TRY IT:
Gather every line in the records below that contains the word "Repeated".

LISTED RECORDS:
--- START ---

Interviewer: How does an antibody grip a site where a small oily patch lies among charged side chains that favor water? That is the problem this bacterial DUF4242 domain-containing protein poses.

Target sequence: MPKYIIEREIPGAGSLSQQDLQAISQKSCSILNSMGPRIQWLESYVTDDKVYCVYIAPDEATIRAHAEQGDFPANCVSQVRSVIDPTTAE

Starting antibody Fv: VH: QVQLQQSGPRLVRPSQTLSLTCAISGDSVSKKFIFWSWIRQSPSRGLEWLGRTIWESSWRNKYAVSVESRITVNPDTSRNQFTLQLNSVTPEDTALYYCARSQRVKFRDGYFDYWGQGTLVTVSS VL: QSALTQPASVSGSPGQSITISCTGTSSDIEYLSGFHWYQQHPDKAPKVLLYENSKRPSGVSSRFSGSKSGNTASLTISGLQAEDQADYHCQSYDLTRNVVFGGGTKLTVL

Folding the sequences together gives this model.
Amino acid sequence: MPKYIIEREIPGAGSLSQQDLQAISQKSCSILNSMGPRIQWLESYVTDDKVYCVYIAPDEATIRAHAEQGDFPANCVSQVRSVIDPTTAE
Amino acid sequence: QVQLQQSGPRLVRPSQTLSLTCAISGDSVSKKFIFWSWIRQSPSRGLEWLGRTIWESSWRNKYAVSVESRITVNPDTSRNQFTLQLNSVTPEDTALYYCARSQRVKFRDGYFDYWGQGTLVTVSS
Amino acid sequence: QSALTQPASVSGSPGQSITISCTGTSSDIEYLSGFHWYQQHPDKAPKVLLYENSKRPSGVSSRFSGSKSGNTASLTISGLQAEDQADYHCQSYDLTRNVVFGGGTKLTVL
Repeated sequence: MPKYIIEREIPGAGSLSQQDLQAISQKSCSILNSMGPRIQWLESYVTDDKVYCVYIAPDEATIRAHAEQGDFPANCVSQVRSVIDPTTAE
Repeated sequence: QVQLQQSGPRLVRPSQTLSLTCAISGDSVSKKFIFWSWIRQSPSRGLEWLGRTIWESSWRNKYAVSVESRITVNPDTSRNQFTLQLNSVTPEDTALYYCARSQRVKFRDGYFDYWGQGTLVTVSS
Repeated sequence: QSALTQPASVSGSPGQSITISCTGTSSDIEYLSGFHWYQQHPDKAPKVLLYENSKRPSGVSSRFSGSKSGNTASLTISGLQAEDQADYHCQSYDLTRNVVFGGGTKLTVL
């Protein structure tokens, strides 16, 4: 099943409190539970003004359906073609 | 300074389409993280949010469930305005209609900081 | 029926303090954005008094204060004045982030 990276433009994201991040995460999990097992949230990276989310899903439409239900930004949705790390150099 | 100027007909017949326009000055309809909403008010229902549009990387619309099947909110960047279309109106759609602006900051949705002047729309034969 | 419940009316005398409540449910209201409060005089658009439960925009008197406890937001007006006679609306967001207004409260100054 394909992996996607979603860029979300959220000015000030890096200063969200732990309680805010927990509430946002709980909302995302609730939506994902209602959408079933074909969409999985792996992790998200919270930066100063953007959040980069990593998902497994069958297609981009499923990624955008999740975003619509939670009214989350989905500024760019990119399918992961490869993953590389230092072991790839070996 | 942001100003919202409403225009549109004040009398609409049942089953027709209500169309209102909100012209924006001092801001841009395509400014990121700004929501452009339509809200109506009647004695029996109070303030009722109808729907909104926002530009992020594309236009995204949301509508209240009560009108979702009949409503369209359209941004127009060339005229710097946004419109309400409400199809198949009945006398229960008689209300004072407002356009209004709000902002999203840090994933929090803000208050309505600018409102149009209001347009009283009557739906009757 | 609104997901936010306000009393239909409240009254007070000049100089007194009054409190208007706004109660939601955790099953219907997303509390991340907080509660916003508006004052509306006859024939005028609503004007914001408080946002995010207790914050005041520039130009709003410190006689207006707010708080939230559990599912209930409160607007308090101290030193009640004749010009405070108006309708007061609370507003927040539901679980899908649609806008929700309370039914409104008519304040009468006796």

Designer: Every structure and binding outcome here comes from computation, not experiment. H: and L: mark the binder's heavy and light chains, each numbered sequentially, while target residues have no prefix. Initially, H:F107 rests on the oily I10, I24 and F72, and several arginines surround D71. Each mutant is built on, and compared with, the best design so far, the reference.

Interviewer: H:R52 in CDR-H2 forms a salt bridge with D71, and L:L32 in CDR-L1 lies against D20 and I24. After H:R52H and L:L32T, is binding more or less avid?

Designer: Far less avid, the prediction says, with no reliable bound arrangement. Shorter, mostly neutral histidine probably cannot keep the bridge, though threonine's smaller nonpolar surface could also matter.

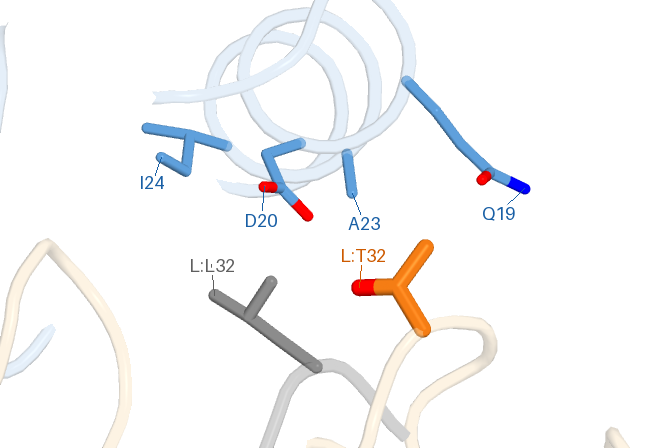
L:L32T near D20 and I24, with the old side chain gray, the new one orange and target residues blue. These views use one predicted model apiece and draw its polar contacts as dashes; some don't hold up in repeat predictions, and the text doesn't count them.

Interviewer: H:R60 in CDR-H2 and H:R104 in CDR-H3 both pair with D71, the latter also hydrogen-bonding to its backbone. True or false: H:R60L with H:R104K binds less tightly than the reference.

--- END ---

TASK RESULT:
Repeated sequence: MPKYIIEREIPGAGSLSQQDLQAISQKSCSILNSMGPRIQWLESYVTDDKVYCVYIAPDEATIRAHAEQGDFPANCVSQVRSVIDPTTAE
Repeated sequence: QVQLQQSGPRLVRPSQTLSLTCAISGDSVSKKFIFWSWIRQSPSRGLEWLGRTIWESSWRNKYAVSVESRITVNPDTSRNQFTLQLNSVTPEDTALYYCARSQRVKFRDGYFDYWGQGTLVTVSS
Repeated sequence: QSALTQPASVSGSPGQSITISCTGTSSDIEYLSGFHWYQQHPDKAPKVLLYENSKRPSGVSSRFSGSKSGNTASLTISGLQAEDQADYHCQSYDLTRNVVFGGGTKLTVL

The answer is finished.